The condition affects children's ability to control their head, blood pressure, and heart rate. Patients often experience painful episodes that can last for hours, and the condition is frequently fatal, with many children not reaching adulthood.
Gunreet was diagnosed at nine months old after her mother noticed she wasn't reaching developmental milestones. "She couldn't hold her own head up or reach out for items. She cried a lot and always wanted to be held," Sandeep Kaur recalled.
Precision Gene Delivery Technology
The Upstaza treatment consists of a virus containing a working version of the AADC gene. The therapy is delivered with millimetre precision to exact locations in the patient's brain by a medical team assisted by robotic surgery tools.
Once administered, the virus carries the AADC gene into nerve cells, enabling them to produce the missing enzyme. This process is expected to allow cells to generate the dopamine needed for proper function, thereby improving symptoms of the condition.
Clinical Optimism and Future Prospects
Professor Kurian expressed optimism about the treatment's potential: "We're hopeful that one day she will be able to talk or walk, as seen in some of the young patients treated in the clinical trial."

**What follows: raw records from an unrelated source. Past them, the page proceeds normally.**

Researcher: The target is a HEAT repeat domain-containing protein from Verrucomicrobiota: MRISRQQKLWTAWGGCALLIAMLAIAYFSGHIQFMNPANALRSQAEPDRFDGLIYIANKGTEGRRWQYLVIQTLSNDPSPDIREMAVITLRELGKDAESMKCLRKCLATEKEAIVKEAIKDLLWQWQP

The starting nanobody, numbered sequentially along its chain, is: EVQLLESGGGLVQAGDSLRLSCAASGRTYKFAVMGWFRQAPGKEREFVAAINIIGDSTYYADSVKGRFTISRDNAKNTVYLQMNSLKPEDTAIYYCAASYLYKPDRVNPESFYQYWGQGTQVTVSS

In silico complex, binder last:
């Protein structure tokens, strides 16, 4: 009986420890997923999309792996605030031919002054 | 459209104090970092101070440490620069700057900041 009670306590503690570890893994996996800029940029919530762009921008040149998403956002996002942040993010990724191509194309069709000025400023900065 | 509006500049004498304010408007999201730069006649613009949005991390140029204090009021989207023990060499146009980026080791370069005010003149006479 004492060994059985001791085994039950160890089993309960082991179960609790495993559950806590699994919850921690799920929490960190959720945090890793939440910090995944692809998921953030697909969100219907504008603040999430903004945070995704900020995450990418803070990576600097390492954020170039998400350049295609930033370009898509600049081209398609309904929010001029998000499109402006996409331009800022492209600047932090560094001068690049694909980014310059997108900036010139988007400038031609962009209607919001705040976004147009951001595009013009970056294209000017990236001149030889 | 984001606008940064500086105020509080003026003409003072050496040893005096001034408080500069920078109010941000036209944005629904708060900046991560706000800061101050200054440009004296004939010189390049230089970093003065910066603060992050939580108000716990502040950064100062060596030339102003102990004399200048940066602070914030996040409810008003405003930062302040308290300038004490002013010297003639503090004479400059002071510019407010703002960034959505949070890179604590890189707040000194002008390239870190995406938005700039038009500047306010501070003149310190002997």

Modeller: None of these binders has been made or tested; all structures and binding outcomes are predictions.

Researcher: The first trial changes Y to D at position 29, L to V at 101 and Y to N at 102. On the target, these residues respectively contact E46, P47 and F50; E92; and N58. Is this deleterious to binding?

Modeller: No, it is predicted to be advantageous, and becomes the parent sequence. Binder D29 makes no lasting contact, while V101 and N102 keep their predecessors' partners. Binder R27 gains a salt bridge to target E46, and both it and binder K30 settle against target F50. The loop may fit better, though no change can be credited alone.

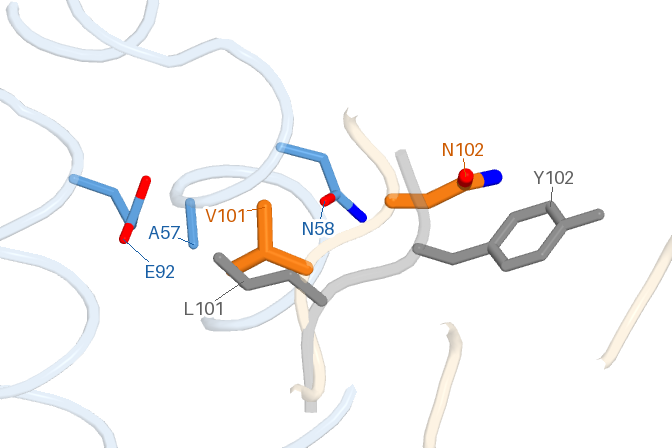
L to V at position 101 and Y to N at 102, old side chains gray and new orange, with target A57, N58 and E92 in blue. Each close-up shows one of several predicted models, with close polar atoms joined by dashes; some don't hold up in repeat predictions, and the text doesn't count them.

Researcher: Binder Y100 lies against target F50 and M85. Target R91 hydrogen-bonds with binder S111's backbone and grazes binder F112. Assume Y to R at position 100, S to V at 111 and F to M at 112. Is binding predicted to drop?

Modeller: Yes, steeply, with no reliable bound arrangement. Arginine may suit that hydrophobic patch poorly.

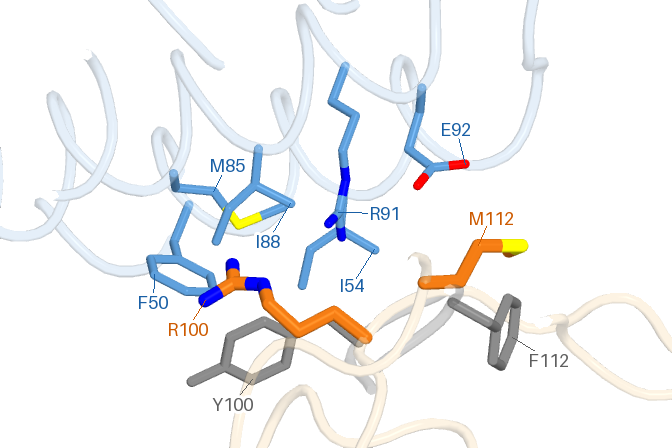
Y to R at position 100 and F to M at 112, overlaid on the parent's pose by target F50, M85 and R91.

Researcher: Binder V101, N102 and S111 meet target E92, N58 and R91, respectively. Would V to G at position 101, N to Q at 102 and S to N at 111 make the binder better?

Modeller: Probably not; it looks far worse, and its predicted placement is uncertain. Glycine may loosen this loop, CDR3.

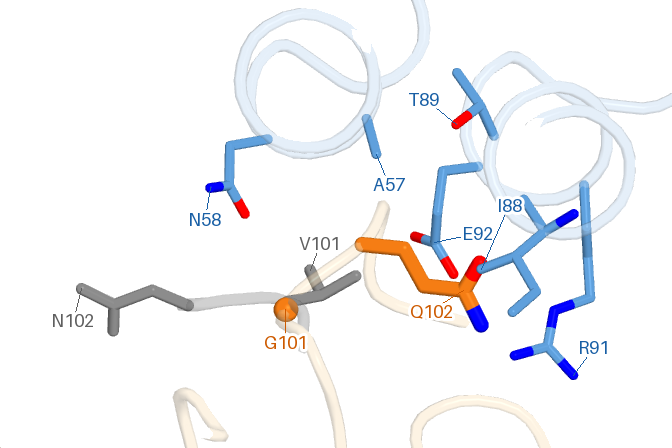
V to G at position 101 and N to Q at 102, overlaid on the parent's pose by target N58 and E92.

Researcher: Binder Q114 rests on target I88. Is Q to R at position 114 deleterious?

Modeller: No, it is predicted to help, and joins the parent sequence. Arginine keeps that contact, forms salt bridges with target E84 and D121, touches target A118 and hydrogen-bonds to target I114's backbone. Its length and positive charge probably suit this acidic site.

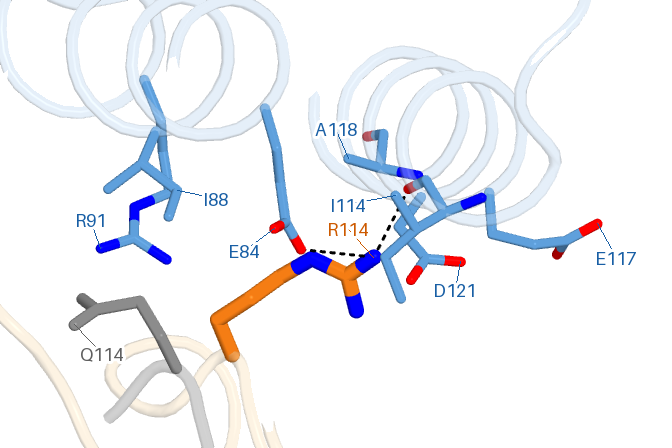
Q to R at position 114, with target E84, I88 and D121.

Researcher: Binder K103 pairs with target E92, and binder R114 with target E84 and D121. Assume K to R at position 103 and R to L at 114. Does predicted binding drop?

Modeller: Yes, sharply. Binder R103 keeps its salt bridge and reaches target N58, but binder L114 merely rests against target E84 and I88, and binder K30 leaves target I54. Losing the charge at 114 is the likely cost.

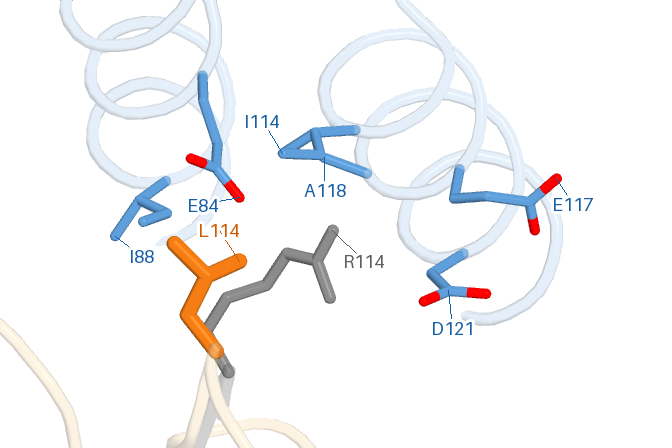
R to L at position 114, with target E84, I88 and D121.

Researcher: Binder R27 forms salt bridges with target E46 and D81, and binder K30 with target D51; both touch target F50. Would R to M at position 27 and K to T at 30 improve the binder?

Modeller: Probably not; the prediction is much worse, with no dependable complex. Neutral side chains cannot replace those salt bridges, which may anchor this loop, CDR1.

The neurologist also highlighted the transformative nature of having such advanced therapies available through the NHS: "It's incredible to me that I can now prescribe novel gene therapies just as I would prescribe paracetamol and antibiotics."
NHS Innovation Commitment
Professor James Palmer, NHS medical director for specialised commissioning, emphasized the broader implications of this development: "This is wonderful news for Gunreet and her family, and a powerful example of how these commitments are translating into real improvements in people's lives. By bringing cutting-edge medicines like eladocagene exuparvovec into the health service and setting up our expert clinical teams to successfully deliver them, the NHS is making clear its commitment to improving care through innovation."
The successful implementation of this therapy required collaborative efforts across multiple medical disciplines, including physiotherapists, surgeons, dietitians, and speech therapists, alongside partnerships with pharmaceutical companies supplying these advanced treatments.